In the same way, having a man and woman of the same age is going to create expectations so strong that a failure to deliver on a romance will make the audience think the people are emotionally dead. We’ll need to burn screen time explaining why these two people don’t hook up. We could make the sidekick unlikable to the protagonist, but then the audience will probably hate them too. If we make them both likable but have them bicker anyway then it will be mistaken for sexual tension. You’ll end up with the audience saying, “Man, these two need to bone and get it over with.”
(And just to be clear: I’m not suggesting that it’s impossible to make an on-screen couple that doesn’t become romantically entangled. It just takes a lot of skill to gently steer the audience away from a lifetime experience with popular story tropes. It’s hard, it’s risky, and given all the other problems that video game writers are having I doubt it would work out well.)

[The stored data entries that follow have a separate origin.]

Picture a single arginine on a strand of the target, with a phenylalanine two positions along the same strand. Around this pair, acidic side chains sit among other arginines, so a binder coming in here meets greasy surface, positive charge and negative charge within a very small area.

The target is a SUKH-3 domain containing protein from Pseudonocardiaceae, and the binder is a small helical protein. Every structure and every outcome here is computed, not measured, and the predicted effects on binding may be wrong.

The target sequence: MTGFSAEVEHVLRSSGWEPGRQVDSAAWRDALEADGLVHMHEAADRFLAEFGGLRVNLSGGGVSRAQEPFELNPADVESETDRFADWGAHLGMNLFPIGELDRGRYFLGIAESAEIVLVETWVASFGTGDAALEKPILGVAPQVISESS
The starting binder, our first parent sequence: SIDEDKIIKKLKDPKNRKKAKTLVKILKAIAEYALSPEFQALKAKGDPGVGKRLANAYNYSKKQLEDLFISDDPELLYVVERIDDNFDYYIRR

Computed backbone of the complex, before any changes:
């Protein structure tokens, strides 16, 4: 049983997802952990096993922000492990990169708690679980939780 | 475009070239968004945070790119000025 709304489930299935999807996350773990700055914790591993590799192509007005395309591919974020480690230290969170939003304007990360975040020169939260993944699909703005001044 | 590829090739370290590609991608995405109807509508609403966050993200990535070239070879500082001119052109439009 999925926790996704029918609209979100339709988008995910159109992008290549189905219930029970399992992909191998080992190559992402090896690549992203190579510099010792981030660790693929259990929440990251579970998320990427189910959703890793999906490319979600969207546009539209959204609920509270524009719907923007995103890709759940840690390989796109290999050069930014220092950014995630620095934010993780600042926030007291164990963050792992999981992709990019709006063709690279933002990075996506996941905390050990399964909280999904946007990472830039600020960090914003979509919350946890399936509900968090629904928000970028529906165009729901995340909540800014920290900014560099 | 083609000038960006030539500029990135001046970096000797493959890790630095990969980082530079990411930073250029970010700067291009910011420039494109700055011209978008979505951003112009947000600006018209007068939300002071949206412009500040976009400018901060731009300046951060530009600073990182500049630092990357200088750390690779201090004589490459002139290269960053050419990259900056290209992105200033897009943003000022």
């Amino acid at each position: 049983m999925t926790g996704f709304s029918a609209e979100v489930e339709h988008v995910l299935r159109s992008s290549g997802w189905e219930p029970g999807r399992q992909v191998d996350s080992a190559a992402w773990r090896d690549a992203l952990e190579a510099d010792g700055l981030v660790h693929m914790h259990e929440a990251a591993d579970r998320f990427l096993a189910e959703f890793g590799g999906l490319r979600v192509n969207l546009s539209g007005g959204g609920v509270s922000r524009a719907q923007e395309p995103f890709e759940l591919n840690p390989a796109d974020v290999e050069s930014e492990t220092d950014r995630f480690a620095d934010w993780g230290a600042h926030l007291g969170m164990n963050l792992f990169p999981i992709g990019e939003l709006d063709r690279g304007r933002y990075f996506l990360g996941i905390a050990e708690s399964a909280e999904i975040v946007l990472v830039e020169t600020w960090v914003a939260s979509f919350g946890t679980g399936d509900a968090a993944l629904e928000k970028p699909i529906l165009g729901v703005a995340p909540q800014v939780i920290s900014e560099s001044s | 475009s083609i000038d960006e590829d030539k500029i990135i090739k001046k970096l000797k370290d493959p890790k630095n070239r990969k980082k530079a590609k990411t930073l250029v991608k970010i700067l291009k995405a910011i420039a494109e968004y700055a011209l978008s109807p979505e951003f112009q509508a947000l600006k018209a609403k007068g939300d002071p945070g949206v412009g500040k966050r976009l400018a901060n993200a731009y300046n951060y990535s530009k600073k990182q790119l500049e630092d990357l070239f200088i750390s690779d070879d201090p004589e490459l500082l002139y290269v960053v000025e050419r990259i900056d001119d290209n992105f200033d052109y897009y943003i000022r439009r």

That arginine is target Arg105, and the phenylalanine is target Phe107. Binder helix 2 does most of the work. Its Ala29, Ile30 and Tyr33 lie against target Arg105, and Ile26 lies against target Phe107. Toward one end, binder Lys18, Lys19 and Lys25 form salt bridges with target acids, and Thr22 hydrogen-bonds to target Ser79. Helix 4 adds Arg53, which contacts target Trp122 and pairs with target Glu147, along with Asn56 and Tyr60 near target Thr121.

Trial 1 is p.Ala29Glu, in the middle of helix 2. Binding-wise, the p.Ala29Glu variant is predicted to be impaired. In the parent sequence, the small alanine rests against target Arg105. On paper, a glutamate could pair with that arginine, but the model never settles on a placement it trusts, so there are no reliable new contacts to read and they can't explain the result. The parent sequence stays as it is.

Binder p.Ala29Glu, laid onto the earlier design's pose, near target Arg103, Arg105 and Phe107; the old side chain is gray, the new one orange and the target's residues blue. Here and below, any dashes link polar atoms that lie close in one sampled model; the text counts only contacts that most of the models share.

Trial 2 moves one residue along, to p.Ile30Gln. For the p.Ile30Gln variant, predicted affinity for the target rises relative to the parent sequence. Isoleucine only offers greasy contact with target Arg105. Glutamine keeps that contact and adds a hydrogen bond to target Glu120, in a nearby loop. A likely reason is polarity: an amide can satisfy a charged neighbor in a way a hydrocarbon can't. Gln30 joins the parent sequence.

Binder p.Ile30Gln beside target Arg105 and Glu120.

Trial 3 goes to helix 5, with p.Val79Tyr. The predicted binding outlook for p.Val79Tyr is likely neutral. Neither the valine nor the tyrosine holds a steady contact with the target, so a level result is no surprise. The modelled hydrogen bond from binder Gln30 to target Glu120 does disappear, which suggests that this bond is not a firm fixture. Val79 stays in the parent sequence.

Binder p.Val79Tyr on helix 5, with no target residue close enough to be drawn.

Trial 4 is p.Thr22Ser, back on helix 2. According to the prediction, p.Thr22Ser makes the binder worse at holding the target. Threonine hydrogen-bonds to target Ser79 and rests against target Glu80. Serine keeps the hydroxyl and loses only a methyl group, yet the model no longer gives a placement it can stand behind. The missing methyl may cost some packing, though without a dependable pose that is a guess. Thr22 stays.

Assuming we don’t actually want to write a romance story, how do we avoid this? We can change the age of the sidekick of the protagonist to negate the reflexive romantic demand of the audience. But if she’s just too old to plausibly have a relationship with a 30-something guy then she’s probably too old to go on a violent adventure with us. (Again, I’m sure it’s possible to make a fifty-year-old woman that’s a good combat buddy, but that’s not exactly the path of least resistance. There are lots of pitfalls on that road.)

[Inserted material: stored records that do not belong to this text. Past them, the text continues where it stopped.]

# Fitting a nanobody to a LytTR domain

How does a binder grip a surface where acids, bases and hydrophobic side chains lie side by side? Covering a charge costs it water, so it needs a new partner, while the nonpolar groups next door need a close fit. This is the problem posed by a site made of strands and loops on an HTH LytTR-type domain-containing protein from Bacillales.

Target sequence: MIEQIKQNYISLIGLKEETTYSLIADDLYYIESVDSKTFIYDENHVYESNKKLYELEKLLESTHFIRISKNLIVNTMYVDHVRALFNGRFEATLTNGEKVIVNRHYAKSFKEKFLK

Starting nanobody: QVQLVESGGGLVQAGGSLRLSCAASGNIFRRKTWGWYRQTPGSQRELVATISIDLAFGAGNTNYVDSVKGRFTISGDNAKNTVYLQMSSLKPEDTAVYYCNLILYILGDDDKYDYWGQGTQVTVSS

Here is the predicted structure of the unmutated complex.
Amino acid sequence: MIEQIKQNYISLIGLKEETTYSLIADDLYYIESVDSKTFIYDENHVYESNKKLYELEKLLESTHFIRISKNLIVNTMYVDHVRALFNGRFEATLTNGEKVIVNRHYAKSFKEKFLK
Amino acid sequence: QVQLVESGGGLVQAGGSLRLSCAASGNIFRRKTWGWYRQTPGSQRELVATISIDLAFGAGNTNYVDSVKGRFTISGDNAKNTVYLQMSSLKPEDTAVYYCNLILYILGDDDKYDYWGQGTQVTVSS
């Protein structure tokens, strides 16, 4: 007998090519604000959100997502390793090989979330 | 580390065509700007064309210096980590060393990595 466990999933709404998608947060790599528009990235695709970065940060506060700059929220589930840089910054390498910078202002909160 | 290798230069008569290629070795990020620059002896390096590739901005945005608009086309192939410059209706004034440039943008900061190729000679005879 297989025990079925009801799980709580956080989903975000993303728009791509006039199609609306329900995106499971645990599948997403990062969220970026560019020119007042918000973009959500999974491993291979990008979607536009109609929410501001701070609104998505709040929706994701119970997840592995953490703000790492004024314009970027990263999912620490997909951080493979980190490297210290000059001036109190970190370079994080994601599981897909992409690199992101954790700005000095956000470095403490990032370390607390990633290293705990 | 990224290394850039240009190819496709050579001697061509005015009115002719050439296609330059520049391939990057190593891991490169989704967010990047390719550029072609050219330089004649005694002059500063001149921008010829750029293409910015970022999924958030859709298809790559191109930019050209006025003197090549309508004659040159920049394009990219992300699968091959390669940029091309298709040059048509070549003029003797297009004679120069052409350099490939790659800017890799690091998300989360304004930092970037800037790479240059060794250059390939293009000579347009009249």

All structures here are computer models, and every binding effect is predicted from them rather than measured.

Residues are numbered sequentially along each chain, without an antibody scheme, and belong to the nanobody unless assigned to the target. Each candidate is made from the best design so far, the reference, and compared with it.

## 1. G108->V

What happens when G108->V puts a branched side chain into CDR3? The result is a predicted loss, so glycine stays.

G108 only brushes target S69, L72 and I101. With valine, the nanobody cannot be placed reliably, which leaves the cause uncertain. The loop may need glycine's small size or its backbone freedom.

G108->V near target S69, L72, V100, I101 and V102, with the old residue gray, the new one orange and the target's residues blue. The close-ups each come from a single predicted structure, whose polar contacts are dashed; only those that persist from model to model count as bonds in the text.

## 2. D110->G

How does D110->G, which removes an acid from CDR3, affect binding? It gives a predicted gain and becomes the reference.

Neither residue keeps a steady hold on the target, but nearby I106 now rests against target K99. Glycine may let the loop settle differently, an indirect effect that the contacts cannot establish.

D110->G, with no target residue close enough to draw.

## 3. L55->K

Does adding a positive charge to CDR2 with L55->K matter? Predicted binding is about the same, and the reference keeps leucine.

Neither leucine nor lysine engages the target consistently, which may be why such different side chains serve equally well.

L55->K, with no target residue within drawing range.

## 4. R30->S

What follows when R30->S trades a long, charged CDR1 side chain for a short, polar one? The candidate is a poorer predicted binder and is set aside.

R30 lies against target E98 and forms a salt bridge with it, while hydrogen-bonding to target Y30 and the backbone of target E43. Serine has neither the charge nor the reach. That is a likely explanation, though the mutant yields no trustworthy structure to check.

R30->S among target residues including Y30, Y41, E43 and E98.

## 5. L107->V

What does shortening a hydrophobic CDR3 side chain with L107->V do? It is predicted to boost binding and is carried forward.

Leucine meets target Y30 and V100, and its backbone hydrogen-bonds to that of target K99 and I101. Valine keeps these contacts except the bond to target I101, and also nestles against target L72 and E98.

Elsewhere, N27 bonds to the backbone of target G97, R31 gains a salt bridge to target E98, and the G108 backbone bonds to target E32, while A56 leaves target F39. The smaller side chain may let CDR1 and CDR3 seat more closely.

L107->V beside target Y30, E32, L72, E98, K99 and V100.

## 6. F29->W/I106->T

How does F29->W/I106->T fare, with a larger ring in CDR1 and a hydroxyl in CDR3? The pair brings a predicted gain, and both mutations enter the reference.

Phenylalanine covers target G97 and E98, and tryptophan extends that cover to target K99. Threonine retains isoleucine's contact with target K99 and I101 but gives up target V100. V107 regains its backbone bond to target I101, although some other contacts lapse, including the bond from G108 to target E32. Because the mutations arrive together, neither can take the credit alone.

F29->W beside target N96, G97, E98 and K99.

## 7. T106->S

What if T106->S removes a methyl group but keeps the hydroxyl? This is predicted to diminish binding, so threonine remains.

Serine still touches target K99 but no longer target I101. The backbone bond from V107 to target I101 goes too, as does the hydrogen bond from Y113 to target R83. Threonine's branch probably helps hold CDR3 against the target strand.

Which means making the sidekick younger, which leaves us with the father-daughter motif. It works well. It gives us contrasting characters, avoids romance, and takes us into territory that hasn’t already been done to death by video games. (Yet.)
The thing I’m wondering about is: What happens next? This need for sidekicks isn’t going to go away anytime soon. In fact, as games try to be more Hollywood in their presentation our need for traveling companions will likely increase.

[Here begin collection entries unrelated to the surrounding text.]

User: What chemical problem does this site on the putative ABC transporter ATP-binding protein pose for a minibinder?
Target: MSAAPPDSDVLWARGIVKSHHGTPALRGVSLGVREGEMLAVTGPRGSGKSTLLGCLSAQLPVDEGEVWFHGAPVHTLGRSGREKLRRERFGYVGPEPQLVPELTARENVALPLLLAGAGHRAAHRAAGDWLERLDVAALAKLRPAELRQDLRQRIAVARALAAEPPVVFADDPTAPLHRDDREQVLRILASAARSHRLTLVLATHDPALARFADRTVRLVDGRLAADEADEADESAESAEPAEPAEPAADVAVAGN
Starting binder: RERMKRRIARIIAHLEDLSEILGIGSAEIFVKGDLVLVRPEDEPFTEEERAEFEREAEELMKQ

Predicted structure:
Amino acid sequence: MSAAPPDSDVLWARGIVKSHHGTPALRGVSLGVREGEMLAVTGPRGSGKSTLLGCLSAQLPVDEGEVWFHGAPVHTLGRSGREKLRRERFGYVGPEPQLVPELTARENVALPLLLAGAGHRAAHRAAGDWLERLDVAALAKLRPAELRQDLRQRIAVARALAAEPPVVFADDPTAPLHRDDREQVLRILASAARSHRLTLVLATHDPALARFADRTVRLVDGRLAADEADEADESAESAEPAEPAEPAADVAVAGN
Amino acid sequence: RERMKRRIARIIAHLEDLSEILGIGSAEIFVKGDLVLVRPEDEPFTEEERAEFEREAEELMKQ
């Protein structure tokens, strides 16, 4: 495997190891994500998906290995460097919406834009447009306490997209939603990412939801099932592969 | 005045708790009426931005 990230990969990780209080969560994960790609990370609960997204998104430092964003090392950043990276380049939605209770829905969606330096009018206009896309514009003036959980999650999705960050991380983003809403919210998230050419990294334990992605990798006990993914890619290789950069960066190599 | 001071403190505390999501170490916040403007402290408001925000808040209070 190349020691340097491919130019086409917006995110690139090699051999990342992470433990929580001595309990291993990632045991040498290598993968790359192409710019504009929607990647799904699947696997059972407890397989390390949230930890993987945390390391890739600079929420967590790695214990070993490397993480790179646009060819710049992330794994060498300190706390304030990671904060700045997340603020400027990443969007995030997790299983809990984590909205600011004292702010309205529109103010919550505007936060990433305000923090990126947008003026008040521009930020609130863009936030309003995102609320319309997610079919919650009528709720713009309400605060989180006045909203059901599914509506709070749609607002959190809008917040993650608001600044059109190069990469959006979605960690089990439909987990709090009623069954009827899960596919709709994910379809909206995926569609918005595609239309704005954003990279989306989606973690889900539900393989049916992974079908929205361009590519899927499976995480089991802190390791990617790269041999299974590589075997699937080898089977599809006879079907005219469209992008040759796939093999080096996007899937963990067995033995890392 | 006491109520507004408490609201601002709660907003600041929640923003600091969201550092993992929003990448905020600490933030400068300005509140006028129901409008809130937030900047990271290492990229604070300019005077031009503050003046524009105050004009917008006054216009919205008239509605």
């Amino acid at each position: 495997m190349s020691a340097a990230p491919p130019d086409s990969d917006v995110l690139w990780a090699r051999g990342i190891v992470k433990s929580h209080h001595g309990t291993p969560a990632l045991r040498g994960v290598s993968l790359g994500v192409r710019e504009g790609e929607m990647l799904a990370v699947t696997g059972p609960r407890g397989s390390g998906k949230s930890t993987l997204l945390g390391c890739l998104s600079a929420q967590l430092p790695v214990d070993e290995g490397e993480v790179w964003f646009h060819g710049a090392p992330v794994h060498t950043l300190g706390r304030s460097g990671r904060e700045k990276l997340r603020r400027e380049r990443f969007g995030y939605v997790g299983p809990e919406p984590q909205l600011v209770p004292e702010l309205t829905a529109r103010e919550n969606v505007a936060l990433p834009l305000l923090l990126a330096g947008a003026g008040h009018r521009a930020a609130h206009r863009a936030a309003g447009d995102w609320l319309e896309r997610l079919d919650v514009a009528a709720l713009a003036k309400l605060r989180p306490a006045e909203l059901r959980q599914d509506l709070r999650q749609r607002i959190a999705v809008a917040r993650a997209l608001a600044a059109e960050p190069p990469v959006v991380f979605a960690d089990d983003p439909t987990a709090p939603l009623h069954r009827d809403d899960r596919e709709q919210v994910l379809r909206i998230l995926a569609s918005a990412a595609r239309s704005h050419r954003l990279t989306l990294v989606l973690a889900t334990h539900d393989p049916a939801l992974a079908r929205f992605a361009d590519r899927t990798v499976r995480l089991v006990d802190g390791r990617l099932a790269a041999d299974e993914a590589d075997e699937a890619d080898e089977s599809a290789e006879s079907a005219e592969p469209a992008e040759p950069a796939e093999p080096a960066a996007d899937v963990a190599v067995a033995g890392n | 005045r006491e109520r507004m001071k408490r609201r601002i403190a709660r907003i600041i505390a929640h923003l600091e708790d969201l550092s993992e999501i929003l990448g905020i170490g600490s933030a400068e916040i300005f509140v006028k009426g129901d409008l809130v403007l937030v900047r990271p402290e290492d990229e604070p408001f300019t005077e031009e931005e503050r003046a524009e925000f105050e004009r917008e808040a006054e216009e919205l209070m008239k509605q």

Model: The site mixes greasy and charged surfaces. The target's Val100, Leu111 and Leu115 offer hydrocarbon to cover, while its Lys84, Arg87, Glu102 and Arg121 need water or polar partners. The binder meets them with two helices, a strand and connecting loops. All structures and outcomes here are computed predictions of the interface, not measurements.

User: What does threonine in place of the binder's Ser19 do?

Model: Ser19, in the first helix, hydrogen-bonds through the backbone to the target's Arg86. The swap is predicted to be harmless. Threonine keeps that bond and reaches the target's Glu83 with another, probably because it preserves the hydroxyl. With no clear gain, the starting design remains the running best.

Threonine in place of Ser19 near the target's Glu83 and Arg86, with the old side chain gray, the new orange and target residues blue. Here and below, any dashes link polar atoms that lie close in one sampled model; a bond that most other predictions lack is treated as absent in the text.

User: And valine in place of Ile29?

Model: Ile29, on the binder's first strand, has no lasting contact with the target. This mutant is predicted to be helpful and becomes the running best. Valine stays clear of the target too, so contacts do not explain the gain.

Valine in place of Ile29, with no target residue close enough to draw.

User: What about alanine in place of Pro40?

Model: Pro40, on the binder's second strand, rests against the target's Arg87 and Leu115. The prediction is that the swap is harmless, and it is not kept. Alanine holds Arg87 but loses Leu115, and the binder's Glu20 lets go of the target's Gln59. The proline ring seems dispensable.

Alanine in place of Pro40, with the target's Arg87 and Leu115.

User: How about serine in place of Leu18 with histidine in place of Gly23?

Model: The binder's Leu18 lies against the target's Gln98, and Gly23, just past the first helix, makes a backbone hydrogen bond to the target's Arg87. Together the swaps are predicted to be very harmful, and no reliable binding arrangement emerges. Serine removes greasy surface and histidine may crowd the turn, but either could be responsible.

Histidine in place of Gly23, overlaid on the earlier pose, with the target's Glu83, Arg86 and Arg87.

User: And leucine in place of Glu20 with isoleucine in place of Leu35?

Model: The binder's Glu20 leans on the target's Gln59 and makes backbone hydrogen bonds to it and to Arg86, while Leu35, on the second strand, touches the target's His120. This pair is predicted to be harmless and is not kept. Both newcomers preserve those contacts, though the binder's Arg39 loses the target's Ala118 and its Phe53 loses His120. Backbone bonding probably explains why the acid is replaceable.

We still have a need for sidekicks and cutscenes, and now that the father-daughter thing is played out, I wonder where writers will take us next. Father / son? Maybe explore some three-sided interactions? (Given the mechanics of modern shooters, the difficulties of maintaining a large cast, and the current state of our AI, I think having more than two sidekicks is probably a bad idea.) Maybe someone will just embrace the romantic expectations and give us a kind of Romancing the Stone rom-com adventure. Maybe marketing will loosen their grip and let writers mess around a few more non-dude protagonists.